La ratio giuridica della Rule 40 risiede nel fatto che spesso gli sponsor degli atleti sono diversi dai partner commerciali dell’evento sportivo. Di conseguenza, senza una chiara disciplina in tal senso, si rischierebbero sovrapposizioni di marchi diversi nella stessa manifestazione, tali per cui gli interessi dell’azienda detentrice del diritto a farsi pubblicità nel corso delle Olimpiadi verrebbero irrimediamente frustrati dalla compresenza di un’impresa concorrente.
Ed anzi, molto spesso, le stesse aziende avversarie degli sponsor ufficiali si prodigano per fare – abusivamente – la propria apparizione nel corso dell’evento, secondo un comportamento comunemente definito ambush marketing, che consiste in una sorta di agganciamento parassitario ad una determinata manifestazione di particolare notorietà e visibilità da parte di un soggetto commerciale che non è legato da alcun rapporto con l’organizzatore dell’evento e che, pertanto, non ha sostenuto alcun esborso per la sponsorizzazione dello stesso.

In virtù di ciò, secondo la Rule 40, nei 9 giorni precedenti la manifestazione – nel caso dei Giochi Olimpici invernali di Pyeongchang il periodo va dal 1° all’8 febbraio – le campagne di marketing e comunicazione incentrate sugli atleti possono essere organizzate soltanto dalle aziende accreditate. Tutte le altre dovranno passare attraverso un processo di approvazione, con tempistiche vincolanti e restrizioni sui termini che possono essere utilizzati.

Il testo originale della Rule 40 non possedeva, ovviamente, alcun riferimento ai social network: la regola è stata emendata in occasione dei Giochi Olimpici di Rio de Janeiro nel 2016, a partire dai quali non è stato possibile, per gli atleti e i loro sponsor, se non quelli ufficiali della manifestazione, creare post con hashtag come, per esempio, #Olympics o #GoForTheGold.
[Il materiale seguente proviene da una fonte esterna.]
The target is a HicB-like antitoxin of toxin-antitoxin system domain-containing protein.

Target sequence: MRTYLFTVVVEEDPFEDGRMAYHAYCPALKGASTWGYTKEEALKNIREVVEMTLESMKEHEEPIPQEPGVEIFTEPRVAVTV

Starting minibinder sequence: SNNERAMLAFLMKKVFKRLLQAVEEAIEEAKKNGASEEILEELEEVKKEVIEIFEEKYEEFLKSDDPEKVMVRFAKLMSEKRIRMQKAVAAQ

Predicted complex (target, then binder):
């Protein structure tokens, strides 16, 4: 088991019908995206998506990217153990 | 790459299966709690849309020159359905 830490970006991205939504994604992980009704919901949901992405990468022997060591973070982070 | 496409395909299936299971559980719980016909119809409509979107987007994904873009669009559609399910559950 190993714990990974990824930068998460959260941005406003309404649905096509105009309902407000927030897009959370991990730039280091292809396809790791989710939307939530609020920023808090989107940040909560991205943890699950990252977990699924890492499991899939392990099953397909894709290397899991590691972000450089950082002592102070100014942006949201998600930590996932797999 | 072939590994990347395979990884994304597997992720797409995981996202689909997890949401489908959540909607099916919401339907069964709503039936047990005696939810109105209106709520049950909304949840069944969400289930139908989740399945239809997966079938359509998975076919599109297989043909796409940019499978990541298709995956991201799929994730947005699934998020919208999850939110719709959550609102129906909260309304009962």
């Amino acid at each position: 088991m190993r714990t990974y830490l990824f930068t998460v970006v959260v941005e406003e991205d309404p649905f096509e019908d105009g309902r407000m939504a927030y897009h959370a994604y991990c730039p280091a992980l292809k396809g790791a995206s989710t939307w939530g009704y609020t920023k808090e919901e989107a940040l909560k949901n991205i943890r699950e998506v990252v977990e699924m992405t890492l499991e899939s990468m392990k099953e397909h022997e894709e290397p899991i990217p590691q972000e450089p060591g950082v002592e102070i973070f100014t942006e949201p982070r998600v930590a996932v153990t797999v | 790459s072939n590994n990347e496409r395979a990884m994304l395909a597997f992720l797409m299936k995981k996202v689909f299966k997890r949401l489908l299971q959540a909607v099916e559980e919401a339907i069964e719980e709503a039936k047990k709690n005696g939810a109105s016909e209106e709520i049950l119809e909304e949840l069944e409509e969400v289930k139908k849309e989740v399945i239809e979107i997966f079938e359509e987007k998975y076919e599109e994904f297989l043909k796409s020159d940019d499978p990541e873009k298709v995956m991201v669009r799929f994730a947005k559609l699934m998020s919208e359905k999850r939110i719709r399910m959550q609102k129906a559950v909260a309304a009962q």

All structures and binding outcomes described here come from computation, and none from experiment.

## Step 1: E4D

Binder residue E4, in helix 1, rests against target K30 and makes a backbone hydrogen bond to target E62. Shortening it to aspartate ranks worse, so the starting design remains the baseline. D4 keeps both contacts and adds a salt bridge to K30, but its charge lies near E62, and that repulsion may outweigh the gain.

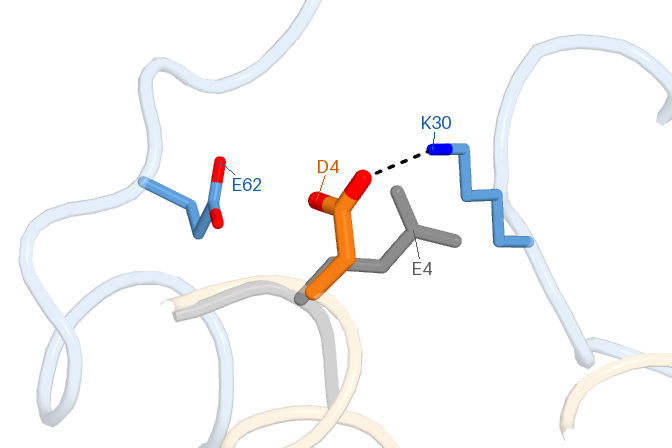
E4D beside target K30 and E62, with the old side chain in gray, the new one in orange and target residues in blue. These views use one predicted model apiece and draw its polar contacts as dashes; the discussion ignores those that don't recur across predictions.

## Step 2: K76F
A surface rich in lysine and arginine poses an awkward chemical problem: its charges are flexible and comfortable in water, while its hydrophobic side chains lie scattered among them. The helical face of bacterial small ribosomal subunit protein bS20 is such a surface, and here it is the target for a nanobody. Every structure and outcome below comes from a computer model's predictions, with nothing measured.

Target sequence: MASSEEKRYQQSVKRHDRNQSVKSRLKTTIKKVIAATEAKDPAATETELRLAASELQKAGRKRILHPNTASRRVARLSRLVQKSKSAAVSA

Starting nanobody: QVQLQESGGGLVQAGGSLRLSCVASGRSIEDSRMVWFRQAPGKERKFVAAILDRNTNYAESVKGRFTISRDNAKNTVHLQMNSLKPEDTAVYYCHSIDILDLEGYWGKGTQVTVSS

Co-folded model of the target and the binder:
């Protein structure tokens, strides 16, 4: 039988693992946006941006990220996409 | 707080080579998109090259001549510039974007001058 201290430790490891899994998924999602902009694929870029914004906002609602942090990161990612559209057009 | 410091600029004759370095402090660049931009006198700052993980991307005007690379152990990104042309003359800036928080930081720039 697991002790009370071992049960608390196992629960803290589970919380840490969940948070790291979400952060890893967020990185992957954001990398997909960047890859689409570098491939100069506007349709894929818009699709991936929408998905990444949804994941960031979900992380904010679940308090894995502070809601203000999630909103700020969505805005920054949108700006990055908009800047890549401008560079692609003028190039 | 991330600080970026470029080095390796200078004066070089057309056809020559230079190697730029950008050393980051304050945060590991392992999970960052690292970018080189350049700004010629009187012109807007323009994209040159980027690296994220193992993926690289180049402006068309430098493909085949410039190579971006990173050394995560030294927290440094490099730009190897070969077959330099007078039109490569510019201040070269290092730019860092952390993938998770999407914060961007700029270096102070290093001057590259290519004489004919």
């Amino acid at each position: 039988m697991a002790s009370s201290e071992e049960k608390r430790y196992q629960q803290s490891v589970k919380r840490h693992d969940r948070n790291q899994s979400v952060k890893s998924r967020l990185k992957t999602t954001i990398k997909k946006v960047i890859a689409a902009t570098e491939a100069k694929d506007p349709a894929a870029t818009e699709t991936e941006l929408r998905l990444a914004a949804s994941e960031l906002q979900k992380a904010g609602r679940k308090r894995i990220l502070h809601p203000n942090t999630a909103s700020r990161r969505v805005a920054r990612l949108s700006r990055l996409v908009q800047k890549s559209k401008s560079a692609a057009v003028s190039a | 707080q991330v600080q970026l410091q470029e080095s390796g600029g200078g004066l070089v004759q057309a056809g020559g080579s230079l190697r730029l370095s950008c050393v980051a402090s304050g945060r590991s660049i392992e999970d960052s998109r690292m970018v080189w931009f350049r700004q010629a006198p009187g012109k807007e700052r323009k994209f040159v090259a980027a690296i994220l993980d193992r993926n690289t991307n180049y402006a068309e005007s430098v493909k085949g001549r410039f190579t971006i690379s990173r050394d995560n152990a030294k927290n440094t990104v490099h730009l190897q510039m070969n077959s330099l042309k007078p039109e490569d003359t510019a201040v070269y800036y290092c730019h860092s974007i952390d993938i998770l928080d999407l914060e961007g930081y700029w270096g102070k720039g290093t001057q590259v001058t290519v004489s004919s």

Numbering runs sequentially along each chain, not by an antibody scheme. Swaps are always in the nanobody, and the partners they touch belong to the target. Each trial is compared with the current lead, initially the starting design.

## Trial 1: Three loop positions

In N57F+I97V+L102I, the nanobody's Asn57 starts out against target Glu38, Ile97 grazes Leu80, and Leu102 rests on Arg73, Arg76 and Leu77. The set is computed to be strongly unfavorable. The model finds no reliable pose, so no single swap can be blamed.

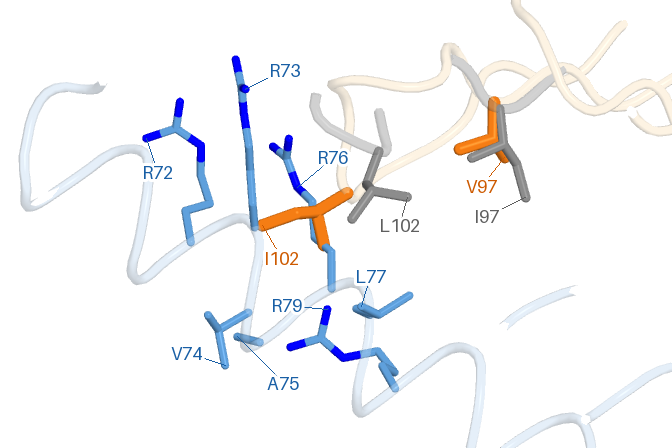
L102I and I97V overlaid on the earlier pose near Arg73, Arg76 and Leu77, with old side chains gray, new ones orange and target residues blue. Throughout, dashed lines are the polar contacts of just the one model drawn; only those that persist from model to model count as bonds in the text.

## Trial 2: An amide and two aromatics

Il C.I.O., inoltre, ha pubblicato un elenco di parole vietate sui social, che includono termini come impegno, sfida, vittoria e medaglia. Stesso destino per le foto che ritraggano medaglie, loghi o mascotte olimpiche, pena la squalifica e, nei casi più gravi, l’annullamento delle medaglie conseguite.
L’argomento non è di poco conto, e si tratta senza dubbio di una soluzione estrema per un problema tanto complesso quanto difficile da tenere sotto controllo come la comunicazione nell’era della digitalizzazione.
In attesa di una normativa più chiara e rispettosa degli interessi in gioco – compresi quello degli alteti, in qualche caso impossibilitati anche al farsi le congratulazioni fra loro – le necessità di tutela degli investimenti degli sponsor ufficiali ha prevalso su tutte le altre.
Il prossimo passo, ad avviso di chi scrive, dovrà essere quello di un nuovo intervento, al fine di contenere il pericolo di un’extra-tutela delle esigenze degli Sponsor Olimpici e della corrispondente, indebita, compressione dell’esigenze dei cosiddetti Partner Non Olimpici.